Brief> Using the data below, count the lines where "complex" appears, and answer with the number alone.

Given information>
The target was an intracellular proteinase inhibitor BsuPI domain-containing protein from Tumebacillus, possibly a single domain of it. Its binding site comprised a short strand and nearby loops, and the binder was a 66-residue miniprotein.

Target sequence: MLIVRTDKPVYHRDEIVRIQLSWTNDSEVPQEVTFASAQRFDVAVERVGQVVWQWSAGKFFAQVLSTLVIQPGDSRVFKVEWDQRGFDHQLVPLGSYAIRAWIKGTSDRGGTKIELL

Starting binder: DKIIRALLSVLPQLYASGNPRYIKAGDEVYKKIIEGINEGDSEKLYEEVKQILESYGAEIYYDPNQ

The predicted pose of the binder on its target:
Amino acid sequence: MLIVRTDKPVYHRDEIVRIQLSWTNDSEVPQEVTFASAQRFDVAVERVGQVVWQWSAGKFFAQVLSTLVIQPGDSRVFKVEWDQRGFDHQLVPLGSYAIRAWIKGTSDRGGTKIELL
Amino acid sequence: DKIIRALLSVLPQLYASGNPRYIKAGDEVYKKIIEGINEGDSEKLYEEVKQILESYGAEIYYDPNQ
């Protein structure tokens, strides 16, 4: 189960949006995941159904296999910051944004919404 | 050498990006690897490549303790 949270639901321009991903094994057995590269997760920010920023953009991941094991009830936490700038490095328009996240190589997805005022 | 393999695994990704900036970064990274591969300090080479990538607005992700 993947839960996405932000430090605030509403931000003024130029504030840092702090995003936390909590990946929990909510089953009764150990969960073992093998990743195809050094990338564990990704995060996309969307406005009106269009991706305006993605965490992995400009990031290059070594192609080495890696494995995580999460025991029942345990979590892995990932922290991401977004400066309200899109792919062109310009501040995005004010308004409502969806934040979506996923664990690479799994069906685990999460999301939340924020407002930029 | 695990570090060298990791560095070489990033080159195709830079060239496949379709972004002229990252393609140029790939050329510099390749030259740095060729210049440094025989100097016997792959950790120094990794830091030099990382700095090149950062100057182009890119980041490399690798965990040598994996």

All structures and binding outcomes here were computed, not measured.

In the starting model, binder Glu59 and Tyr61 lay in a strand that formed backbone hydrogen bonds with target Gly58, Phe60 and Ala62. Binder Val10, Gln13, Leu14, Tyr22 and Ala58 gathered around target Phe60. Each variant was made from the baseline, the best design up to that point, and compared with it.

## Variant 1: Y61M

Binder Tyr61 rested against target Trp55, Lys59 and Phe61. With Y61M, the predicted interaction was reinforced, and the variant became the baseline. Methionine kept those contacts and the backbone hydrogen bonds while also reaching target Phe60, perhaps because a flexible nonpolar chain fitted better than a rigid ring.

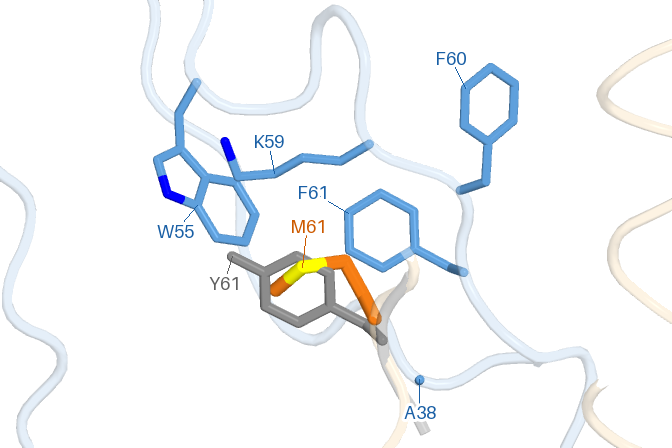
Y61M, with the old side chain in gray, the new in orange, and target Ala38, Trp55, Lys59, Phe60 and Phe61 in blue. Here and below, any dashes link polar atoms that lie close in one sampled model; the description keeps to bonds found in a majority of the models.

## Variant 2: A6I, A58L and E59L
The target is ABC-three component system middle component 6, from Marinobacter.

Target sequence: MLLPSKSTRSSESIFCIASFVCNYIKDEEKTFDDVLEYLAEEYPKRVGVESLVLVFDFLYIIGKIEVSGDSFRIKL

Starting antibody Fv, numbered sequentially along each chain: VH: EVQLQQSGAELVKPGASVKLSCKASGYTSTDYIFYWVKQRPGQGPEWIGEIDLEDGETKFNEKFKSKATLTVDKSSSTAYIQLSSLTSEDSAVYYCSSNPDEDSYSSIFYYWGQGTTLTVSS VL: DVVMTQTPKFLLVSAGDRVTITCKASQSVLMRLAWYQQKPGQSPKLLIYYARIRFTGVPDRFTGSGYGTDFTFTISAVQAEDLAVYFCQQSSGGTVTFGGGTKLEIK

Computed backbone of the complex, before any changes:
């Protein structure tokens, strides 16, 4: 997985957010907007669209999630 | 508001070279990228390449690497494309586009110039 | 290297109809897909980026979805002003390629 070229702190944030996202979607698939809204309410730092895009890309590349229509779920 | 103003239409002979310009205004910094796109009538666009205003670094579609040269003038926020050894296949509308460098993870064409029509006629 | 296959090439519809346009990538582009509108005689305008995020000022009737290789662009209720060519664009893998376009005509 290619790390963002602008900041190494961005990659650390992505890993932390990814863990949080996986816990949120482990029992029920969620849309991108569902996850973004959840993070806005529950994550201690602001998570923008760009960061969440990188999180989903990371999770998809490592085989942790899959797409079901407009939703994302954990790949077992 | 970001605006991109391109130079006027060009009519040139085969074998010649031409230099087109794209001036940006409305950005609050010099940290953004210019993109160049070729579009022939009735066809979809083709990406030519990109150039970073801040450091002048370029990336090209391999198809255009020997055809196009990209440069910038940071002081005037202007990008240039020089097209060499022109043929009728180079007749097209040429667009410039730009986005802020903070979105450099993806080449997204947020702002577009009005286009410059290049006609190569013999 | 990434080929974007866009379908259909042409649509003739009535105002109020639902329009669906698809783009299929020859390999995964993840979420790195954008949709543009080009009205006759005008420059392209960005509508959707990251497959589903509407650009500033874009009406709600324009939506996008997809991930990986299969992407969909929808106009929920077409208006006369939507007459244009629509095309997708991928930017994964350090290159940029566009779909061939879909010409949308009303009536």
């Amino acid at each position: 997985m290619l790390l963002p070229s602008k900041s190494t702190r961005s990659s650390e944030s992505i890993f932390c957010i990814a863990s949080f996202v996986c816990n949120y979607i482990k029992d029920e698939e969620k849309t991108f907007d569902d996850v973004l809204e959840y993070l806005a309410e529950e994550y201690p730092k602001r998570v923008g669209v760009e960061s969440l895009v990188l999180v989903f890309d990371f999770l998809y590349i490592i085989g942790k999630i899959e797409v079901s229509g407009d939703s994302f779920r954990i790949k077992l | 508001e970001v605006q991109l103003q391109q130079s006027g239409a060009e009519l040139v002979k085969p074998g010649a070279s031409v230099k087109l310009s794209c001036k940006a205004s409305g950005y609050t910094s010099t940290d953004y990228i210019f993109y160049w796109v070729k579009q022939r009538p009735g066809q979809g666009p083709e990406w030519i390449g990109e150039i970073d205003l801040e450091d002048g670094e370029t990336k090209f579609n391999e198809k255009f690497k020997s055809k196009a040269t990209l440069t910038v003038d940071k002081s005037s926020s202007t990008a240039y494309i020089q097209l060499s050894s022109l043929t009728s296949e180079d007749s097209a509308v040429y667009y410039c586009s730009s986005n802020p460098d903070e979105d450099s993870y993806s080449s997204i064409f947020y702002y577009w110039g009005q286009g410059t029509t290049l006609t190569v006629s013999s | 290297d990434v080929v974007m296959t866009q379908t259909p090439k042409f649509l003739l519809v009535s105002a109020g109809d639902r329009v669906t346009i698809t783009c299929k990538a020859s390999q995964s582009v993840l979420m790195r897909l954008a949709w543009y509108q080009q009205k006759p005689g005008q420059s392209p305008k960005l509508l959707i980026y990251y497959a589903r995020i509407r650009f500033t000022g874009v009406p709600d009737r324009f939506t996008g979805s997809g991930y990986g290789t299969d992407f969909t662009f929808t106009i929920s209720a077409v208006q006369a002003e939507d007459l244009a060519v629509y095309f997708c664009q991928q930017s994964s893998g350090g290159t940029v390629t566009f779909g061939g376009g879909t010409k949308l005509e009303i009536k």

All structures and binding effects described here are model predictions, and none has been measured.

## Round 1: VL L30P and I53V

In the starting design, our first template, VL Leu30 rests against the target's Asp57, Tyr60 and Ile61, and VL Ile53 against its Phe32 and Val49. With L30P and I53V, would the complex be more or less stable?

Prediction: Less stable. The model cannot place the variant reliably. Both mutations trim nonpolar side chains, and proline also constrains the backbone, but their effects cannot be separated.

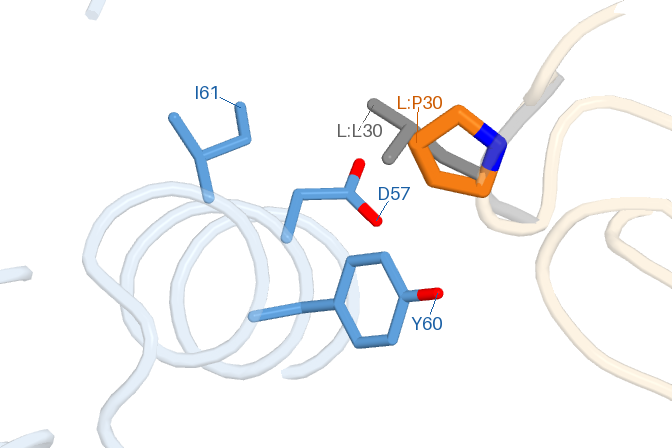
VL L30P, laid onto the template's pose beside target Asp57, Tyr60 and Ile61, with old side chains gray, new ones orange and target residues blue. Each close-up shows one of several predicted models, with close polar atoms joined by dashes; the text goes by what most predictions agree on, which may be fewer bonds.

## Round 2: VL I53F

Task solution> 2